## WHAT YOU WILL DO
Begin at the line below that holds "V57Q laid onto" and end at the line that holds "I33V with target Ser108, Val127 and Gly128.", transcribing each line exactly and skipping any picture.

BEGIN EXERCISE MATERIALS

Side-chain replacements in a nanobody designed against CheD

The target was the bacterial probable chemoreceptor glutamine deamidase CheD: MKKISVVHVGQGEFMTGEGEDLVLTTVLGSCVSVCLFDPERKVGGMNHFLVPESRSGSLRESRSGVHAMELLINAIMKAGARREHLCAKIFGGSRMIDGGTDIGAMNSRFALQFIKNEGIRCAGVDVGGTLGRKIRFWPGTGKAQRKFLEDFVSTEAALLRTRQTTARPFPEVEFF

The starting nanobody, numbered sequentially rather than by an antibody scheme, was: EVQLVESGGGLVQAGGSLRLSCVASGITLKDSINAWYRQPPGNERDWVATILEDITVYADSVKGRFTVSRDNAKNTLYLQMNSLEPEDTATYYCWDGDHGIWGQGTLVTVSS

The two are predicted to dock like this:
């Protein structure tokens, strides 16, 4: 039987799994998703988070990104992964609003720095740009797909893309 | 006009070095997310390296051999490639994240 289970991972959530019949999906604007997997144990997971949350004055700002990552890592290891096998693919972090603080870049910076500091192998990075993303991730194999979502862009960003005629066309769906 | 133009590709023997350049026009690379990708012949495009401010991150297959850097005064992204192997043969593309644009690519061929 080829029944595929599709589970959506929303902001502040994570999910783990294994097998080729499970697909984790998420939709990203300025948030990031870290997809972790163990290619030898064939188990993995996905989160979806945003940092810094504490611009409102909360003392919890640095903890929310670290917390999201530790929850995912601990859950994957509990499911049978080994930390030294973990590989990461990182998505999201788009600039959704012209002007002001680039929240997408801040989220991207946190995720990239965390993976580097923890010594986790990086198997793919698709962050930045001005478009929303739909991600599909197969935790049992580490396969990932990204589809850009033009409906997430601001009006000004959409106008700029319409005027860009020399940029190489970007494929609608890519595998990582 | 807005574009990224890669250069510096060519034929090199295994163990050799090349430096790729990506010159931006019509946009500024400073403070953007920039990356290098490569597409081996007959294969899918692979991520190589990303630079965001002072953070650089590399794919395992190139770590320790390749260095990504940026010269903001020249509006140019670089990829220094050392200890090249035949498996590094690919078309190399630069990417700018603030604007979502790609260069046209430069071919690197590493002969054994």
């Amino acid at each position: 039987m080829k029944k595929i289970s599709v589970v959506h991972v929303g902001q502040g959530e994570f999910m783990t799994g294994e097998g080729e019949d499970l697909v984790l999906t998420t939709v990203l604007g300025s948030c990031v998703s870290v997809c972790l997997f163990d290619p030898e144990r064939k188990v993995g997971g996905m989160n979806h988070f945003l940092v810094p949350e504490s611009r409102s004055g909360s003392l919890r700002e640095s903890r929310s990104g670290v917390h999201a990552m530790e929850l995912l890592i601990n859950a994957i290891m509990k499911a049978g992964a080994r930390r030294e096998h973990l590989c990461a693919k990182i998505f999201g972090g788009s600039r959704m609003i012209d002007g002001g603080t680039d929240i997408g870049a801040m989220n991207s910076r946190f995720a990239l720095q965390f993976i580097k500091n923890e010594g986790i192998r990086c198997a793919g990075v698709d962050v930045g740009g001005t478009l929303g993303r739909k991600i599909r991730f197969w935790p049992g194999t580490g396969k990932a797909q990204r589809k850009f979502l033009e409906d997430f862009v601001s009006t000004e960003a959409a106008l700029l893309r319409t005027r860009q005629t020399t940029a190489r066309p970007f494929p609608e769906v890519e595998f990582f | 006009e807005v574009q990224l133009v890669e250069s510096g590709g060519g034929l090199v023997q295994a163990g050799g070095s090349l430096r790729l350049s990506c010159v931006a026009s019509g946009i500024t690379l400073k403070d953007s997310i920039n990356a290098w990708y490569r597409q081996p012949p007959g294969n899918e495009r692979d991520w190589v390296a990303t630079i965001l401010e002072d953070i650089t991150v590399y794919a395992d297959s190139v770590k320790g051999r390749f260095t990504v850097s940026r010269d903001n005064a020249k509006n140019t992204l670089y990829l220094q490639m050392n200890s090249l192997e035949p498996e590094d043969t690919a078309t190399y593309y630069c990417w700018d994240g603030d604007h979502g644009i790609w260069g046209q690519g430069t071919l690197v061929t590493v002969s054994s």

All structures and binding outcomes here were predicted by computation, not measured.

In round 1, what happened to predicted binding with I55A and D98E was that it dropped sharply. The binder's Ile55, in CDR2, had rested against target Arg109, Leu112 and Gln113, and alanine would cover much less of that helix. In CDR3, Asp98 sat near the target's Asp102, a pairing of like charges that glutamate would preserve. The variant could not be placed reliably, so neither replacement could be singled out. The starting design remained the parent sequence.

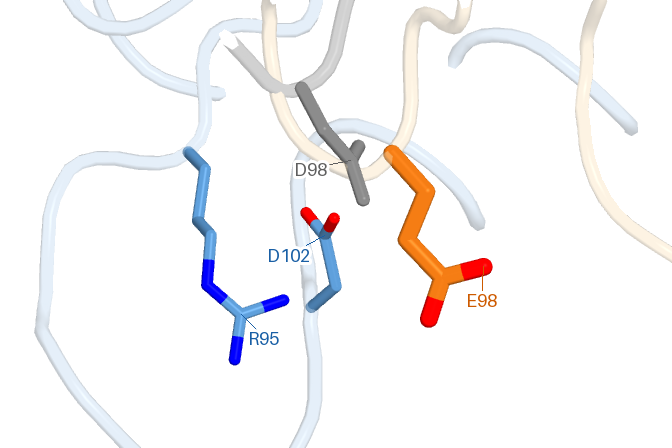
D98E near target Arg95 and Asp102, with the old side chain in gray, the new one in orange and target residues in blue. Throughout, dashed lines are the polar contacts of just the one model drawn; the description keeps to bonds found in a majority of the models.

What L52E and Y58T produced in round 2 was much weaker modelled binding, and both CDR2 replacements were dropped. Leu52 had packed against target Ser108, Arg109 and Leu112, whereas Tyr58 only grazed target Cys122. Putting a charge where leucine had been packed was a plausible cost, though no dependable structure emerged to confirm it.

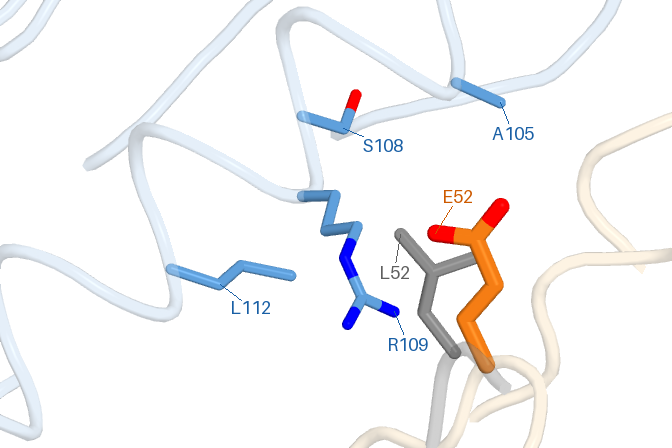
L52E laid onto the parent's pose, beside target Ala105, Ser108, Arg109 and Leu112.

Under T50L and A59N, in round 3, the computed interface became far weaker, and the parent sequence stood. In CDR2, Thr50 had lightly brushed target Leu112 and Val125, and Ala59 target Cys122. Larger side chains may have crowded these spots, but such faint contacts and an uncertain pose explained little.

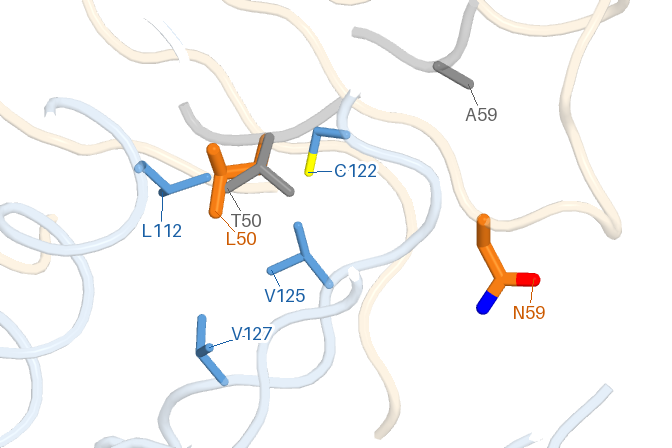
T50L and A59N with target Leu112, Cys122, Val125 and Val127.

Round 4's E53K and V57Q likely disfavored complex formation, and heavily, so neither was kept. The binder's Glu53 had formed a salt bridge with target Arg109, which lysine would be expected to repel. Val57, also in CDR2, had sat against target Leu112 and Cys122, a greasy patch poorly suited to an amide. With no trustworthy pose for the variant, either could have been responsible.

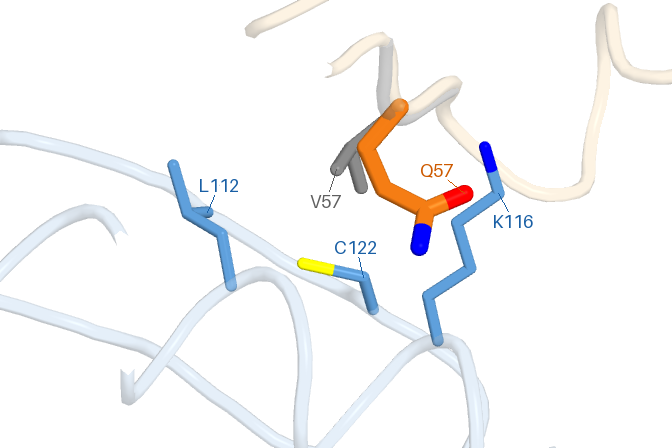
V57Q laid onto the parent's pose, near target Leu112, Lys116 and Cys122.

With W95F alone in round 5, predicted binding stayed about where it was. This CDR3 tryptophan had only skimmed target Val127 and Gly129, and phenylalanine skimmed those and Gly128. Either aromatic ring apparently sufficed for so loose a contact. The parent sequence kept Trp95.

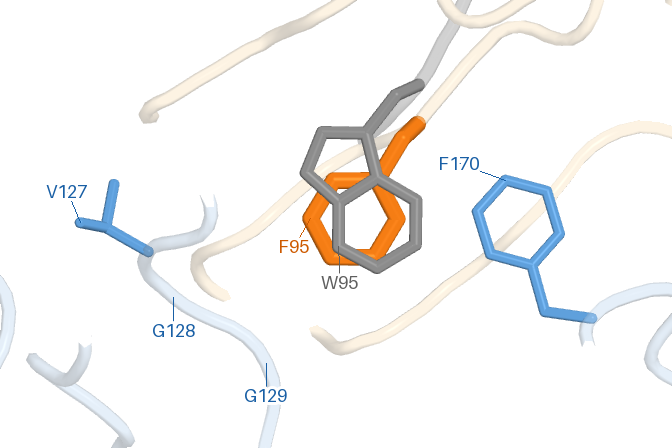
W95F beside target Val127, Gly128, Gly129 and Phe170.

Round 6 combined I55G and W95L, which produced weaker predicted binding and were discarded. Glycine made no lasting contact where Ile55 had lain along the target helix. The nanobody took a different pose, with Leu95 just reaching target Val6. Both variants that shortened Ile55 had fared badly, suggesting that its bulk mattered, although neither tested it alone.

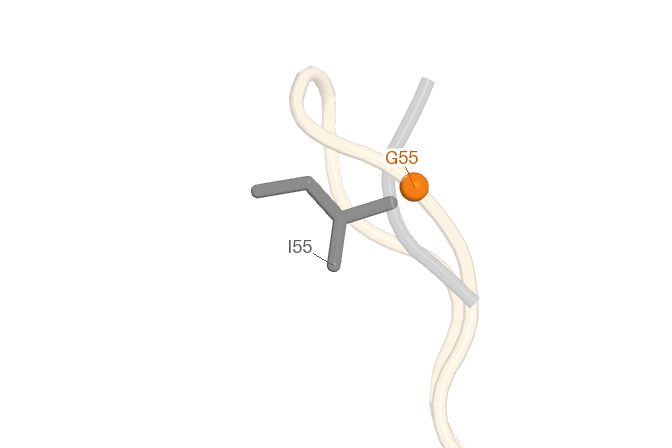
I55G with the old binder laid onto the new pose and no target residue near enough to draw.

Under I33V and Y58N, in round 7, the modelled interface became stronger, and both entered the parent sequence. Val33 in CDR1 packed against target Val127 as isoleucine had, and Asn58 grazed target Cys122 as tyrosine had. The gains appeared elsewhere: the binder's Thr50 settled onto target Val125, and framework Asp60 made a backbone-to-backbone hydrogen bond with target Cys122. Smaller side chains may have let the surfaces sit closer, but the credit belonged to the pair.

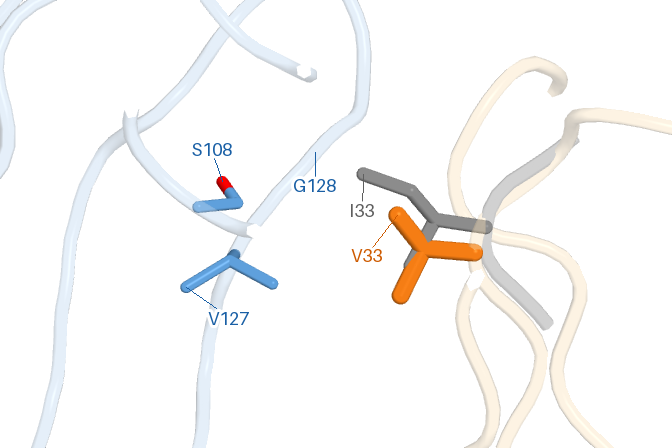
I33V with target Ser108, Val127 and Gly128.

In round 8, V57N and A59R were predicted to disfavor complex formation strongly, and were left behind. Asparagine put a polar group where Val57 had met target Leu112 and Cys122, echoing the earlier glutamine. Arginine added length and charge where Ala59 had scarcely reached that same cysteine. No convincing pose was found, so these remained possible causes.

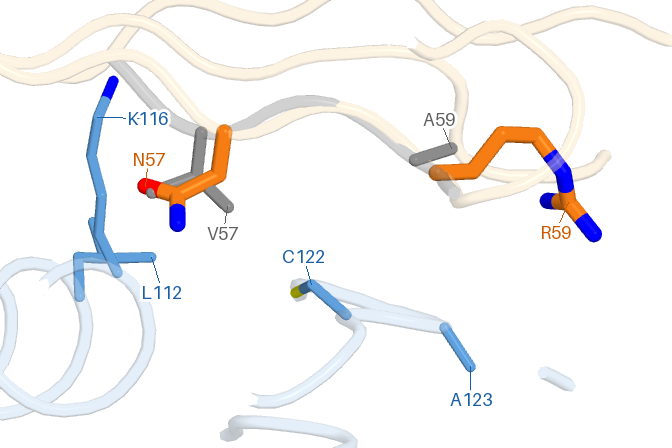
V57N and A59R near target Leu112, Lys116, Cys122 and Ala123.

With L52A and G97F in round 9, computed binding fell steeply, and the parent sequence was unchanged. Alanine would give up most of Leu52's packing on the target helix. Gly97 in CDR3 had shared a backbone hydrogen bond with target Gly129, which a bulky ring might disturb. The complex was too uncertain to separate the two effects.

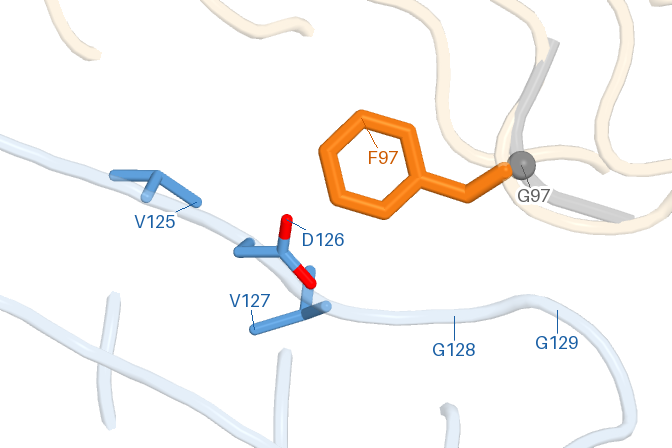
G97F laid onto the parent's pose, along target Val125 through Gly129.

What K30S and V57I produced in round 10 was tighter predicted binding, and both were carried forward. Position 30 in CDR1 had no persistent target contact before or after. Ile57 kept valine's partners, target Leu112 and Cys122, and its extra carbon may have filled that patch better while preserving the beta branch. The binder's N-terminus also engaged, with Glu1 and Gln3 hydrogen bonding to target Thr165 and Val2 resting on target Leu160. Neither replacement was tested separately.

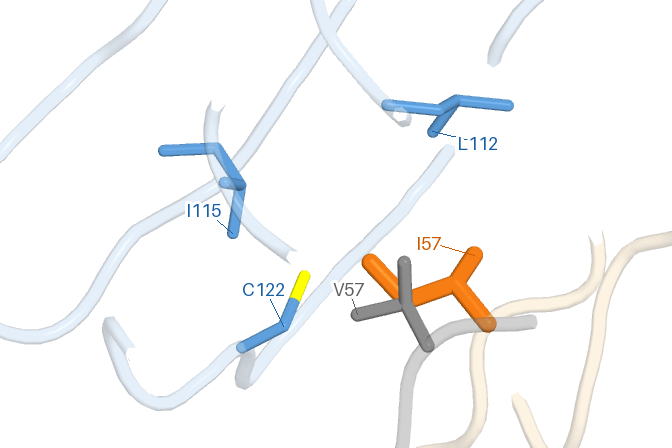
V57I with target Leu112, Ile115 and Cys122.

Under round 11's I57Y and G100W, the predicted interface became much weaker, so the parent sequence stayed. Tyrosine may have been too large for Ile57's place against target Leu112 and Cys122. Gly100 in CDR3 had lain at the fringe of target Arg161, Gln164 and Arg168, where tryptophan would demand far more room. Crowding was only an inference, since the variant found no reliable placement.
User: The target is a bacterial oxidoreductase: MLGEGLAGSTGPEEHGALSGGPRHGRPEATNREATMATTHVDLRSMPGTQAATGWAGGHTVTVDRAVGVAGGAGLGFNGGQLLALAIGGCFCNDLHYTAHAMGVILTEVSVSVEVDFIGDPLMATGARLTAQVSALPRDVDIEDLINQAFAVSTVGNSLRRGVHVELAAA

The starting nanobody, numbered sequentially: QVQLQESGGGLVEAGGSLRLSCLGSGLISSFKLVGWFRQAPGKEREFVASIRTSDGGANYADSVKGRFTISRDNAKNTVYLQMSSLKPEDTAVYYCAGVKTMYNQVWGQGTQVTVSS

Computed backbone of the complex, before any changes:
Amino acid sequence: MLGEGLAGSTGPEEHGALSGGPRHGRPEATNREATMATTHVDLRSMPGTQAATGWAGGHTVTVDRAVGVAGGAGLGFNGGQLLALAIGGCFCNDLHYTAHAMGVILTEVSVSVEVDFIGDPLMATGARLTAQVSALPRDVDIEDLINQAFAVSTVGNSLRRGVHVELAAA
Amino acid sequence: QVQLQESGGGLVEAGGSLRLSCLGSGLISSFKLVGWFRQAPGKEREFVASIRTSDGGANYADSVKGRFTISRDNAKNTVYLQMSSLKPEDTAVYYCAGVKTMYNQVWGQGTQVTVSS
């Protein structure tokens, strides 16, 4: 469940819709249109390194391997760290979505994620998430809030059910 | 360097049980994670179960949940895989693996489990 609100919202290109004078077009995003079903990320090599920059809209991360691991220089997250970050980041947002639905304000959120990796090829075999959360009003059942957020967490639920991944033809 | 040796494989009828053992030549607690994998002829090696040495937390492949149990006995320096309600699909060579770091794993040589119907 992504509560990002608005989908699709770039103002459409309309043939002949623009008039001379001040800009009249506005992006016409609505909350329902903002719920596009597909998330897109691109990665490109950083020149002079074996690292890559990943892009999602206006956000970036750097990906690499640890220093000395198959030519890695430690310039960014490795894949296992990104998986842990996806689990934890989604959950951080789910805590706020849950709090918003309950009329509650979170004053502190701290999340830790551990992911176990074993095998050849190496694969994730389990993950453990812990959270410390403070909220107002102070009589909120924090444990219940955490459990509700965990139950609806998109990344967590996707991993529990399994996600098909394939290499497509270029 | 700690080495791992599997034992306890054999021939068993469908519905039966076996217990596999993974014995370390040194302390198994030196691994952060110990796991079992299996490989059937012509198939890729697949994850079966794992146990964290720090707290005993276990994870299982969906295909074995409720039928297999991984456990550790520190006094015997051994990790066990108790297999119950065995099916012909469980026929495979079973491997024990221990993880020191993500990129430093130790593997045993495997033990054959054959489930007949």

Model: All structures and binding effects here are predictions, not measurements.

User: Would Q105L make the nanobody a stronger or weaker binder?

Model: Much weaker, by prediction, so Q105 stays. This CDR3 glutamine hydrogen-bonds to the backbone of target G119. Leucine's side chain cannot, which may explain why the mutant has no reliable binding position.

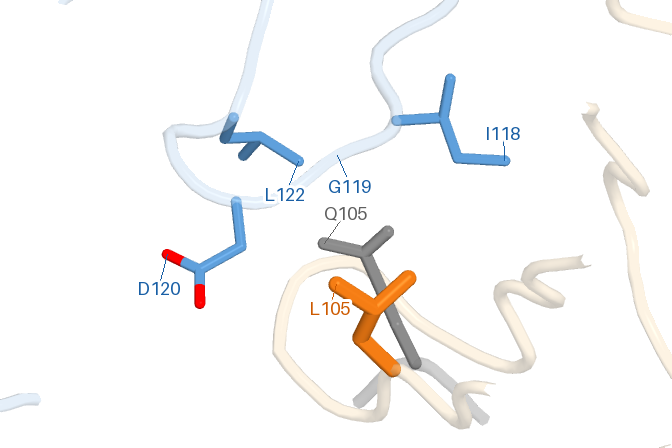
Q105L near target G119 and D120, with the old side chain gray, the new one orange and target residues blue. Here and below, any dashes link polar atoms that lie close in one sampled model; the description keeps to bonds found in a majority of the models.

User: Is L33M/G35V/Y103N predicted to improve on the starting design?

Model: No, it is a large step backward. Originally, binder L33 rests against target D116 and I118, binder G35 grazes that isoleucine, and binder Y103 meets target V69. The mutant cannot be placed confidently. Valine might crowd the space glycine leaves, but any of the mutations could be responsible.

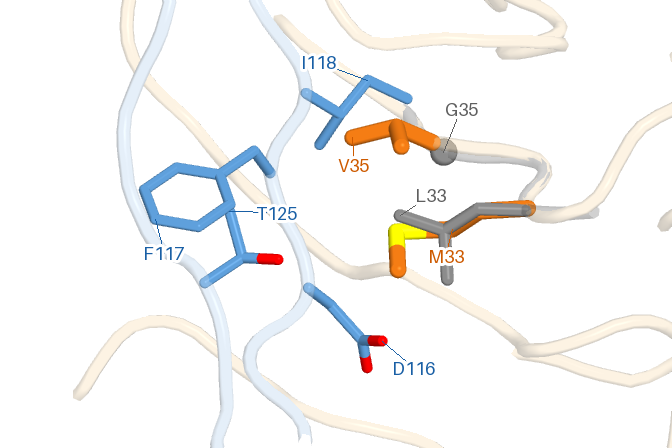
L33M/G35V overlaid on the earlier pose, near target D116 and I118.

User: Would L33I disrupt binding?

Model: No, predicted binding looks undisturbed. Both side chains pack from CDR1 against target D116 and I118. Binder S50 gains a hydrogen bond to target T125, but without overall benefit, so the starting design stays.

END EXERCISE MATERIALS

## TASK RESULT
V57Q laid onto the parent's pose, near target Leu112, Lys116 and Cys122.

With W95F alone in round 5, predicted binding stayed about where it was. This CDR3 tryptophan had only skimmed target Val127 and Gly129, and phenylalanine skimmed those and Gly128. Either aromatic ring apparently sufficed for so loose a contact. The parent sequence kept Trp95.

W95F beside target Val127, Gly128, Gly129 and Phe170.

Round 6 combined I55G and W95L, which produced weaker predicted binding and were discarded. Glycine made no lasting contact where Ile55 had lain along the target helix. The nanobody took a different pose, with Leu95 just reaching target Val6. Both variants that shortened Ile55 had fared badly, suggesting that its bulk mattered, although neither tested it alone.

I55G with the old binder laid onto the new pose and no target residue near enough to draw.

Under I33V and Y58N, in round 7, the modelled interface became stronger, and both entered the parent sequence. Val33 in CDR1 packed against target Val127 as isoleucine had, and Asn58 grazed target Cys122 as tyrosine had. The gains appeared elsewhere: the binder's Thr50 settled onto target Val125, and framework Asp60 made a backbone-to-backbone hydrogen bond with target Cys122. Smaller side chains may have let the surfaces sit closer, but the credit belonged to the pair.

I33V with target Ser108, Val127 and Gly128.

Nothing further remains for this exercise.